_What the exercise asks_
Beginning with the first line of the material, set down each line exactly as written, up to and including the line with "This is the".

_Provided data_
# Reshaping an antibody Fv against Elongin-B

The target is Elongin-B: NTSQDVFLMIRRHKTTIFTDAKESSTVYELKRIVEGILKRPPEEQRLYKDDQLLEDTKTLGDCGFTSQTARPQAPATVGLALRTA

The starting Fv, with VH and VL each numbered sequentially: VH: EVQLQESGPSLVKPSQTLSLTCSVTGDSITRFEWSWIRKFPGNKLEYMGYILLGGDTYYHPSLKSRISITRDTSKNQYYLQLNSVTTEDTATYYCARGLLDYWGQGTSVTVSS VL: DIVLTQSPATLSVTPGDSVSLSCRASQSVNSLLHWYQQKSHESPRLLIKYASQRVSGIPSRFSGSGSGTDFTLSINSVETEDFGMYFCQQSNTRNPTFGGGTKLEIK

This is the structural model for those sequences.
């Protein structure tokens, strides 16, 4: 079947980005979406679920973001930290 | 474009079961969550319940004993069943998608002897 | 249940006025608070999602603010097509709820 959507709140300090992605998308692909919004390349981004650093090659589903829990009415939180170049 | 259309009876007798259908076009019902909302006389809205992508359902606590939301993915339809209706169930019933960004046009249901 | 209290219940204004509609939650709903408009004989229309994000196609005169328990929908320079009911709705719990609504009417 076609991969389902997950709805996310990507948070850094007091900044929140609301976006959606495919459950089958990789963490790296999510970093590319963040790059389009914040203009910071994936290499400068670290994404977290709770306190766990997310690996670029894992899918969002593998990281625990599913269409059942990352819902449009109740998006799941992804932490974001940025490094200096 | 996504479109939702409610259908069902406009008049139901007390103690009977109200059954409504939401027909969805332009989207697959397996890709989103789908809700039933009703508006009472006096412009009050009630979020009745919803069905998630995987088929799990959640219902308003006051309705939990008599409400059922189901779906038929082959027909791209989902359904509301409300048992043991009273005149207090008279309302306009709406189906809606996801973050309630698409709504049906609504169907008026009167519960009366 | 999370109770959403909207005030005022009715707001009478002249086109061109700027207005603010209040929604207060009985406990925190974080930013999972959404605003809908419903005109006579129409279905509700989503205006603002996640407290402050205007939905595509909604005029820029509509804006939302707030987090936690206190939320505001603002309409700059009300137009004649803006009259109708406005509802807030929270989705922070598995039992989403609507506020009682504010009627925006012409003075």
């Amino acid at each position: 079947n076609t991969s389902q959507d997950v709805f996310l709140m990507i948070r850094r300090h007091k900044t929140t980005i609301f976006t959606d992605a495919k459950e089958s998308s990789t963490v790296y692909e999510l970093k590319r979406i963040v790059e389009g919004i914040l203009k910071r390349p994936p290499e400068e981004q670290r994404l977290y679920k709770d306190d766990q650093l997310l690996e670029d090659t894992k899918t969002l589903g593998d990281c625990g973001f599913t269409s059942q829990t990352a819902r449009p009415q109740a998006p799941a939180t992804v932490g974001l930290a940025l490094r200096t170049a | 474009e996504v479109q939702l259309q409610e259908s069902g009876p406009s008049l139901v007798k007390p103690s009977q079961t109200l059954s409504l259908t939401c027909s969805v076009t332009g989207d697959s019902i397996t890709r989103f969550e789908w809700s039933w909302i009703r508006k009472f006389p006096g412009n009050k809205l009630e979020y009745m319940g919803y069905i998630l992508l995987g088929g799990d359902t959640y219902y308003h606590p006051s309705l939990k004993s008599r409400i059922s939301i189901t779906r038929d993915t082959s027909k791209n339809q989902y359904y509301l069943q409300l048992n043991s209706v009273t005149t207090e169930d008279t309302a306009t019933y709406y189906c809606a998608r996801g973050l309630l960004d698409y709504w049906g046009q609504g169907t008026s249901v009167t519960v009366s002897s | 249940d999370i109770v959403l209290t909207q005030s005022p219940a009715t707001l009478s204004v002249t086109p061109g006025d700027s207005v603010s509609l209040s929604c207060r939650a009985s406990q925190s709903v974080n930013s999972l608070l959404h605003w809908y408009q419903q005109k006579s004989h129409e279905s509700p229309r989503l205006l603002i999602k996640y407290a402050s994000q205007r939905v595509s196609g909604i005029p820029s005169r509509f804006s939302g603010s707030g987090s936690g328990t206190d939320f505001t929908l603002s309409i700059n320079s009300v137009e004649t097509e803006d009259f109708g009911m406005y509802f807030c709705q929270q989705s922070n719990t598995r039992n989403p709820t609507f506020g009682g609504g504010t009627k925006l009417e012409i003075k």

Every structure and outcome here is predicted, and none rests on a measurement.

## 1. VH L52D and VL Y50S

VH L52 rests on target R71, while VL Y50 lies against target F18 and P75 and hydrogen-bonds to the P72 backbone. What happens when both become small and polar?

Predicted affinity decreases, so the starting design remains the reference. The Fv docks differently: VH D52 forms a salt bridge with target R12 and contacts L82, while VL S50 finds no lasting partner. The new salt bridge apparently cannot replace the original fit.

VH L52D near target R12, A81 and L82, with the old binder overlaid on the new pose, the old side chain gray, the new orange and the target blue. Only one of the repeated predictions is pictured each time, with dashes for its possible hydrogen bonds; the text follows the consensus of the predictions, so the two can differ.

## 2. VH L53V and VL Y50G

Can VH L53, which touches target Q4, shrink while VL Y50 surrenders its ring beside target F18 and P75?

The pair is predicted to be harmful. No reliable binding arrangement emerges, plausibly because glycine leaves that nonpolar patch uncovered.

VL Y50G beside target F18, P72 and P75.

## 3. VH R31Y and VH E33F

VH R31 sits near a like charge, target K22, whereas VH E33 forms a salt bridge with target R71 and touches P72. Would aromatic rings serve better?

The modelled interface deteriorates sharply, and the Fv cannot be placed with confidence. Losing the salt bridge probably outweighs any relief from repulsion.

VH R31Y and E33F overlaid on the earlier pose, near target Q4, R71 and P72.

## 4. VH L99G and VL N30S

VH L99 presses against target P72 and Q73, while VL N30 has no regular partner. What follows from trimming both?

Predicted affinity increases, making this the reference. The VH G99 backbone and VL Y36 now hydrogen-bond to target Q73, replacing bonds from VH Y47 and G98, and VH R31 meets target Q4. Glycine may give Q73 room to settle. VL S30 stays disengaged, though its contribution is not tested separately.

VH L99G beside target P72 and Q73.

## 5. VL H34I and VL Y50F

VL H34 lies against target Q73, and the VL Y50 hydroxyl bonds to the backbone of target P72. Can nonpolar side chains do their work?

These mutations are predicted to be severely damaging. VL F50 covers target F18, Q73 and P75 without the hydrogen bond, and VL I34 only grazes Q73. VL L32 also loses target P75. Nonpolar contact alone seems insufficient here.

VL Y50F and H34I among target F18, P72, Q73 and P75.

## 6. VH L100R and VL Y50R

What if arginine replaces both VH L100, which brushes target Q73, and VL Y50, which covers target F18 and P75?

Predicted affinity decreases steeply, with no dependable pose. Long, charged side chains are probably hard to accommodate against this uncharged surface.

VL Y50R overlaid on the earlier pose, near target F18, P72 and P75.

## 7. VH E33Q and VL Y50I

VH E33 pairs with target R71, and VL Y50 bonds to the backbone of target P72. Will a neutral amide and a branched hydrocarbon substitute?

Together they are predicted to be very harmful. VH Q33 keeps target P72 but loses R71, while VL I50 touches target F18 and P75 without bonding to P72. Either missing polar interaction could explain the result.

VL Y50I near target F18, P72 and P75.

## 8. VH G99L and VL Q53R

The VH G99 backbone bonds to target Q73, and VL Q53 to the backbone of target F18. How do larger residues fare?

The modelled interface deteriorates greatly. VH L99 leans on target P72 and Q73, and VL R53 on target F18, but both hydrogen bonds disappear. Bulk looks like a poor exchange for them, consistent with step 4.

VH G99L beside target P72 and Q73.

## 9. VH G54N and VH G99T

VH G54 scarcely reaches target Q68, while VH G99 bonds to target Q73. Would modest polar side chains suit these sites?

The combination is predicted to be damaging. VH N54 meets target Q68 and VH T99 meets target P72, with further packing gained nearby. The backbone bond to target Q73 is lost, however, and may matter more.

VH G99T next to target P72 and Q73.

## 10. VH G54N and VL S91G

_Written answer_
# Reshaping an antibody Fv against Elongin-B

The target is Elongin-B: NTSQDVFLMIRRHKTTIFTDAKESSTVYELKRIVEGILKRPPEEQRLYKDDQLLEDTKTLGDCGFTSQTARPQAPATVGLALRTA

The starting Fv, with VH and VL each numbered sequentially: VH: EVQLQESGPSLVKPSQTLSLTCSVTGDSITRFEWSWIRKFPGNKLEYMGYILLGGDTYYHPSLKSRISITRDTSKNQYYLQLNSVTTEDTATYYCARGLLDYWGQGTSVTVSS VL: DIVLTQSPATLSVTPGDSVSLSCRASQSVNSLLHWYQQKSHESPRLLIKYASQRVSGIPSRFSGSGSGTDFTLSINSVETEDFGMYFCQQSNTRNPTFGGGTKLEIK

This is the structural model for those sequences.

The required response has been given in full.